* _Directions_
From the listing below, copy only the lines from the line that contains "The starting design" to the line that contains "structure tokens, strides", counting those two lines as part of the copy.

* _Task input_
- - -

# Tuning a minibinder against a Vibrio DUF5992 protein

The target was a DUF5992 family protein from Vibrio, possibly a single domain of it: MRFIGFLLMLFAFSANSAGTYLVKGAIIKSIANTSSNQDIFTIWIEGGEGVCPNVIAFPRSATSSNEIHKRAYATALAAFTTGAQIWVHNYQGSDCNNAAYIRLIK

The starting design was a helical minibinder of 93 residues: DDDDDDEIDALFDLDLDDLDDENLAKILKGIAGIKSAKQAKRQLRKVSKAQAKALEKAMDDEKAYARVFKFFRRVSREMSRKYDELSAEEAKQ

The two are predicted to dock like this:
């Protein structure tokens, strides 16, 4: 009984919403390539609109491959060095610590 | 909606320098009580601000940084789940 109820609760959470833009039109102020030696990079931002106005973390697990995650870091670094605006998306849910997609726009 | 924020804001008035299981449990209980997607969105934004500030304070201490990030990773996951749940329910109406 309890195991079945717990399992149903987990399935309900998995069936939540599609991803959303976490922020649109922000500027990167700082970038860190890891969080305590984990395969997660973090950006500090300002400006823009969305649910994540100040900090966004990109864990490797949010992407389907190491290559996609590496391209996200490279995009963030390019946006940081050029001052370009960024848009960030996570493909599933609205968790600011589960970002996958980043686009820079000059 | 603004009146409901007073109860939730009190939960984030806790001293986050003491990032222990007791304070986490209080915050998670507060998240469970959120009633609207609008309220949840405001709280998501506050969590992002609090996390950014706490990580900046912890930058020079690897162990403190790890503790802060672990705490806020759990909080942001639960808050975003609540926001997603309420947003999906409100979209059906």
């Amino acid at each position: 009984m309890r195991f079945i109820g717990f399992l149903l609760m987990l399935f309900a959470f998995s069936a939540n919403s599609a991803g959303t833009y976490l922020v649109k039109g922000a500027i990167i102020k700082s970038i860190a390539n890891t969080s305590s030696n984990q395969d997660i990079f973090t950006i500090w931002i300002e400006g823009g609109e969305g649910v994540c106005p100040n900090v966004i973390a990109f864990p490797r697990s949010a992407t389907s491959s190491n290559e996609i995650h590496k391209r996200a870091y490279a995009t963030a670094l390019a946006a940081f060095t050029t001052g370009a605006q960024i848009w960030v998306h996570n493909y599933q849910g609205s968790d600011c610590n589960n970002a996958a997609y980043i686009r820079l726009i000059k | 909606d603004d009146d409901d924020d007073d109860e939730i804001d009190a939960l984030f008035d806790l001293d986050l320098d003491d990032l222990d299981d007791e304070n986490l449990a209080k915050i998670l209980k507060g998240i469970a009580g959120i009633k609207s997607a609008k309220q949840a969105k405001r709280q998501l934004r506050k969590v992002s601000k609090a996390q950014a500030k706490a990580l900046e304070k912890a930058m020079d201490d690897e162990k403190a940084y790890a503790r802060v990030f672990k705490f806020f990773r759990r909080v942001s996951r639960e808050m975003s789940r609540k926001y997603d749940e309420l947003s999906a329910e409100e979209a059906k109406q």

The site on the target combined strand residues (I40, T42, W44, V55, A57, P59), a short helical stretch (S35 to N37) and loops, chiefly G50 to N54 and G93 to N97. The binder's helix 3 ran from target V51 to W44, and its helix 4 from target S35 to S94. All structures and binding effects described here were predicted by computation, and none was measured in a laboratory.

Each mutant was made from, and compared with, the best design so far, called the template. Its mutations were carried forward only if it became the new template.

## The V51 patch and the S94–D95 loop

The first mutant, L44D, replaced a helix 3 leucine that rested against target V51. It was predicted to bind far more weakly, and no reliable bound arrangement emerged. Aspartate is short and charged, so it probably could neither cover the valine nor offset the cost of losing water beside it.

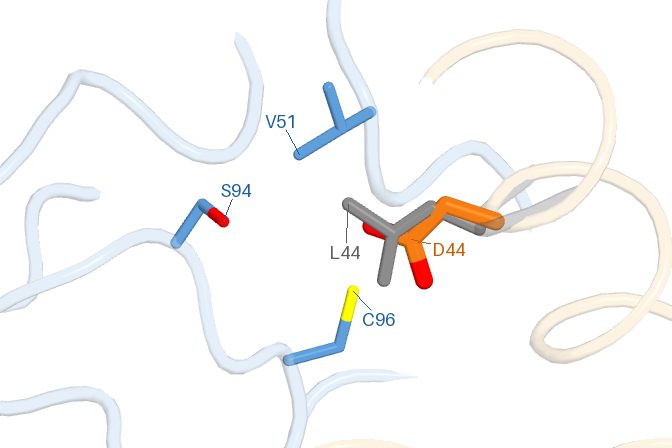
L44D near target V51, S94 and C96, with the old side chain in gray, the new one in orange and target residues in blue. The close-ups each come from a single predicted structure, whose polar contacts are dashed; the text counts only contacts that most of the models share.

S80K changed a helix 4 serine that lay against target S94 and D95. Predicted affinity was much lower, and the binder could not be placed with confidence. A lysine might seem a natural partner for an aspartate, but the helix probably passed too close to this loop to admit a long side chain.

- - -

* _Response to this exercise_
The starting design was a helical minibinder of 93 residues: DDDDDDEIDALFDLDLDDLDDENLAKILKGIAGIKSAKQAKRQLRKVSKAQAKALEKAMDDEKAYARVFKFFRRVSREMSRKYDELSAEEAKQ

The two are predicted to dock like this:
């Protein structure tokens, strides 16, 4: 009984919403390539609109491959060095610590 | 909606320098009580601000940084789940 109820609760959470833009039109102020030696990079931002106005973390697990995650870091670094605006998306849910997609726009 | 924020804001008035299981449990209980997607969105934004500030304070201490990030990773996951749940329910109406 309890195991079945717990399992149903987990399935309900998995069936939540599609991803959303976490922020649109922000500027990167700082970038860190890891969080305590984990395969997660973090950006500090300002400006823009969305649910994540100040900090966004990109864990490797949010992407389907190491290559996609590496391209996200490279995009963030390019946006940081050029001052370009960024848009960030996570493909599933609205968790600011589960970002996958980043686009820079000059 | 603004009146409901007073109860939730009190939960984030806790001293986050003491990032222990007791304070986490209080915050998670507060998240469970959120009633609207609008309220949840405001709280998501506050969590992002609090996390950014706490990580900046912890930058020079690897162990403190790890503790802060672990705490806020759990909080942001639960808050975003609540926001997603309420947003999906409100979209059906």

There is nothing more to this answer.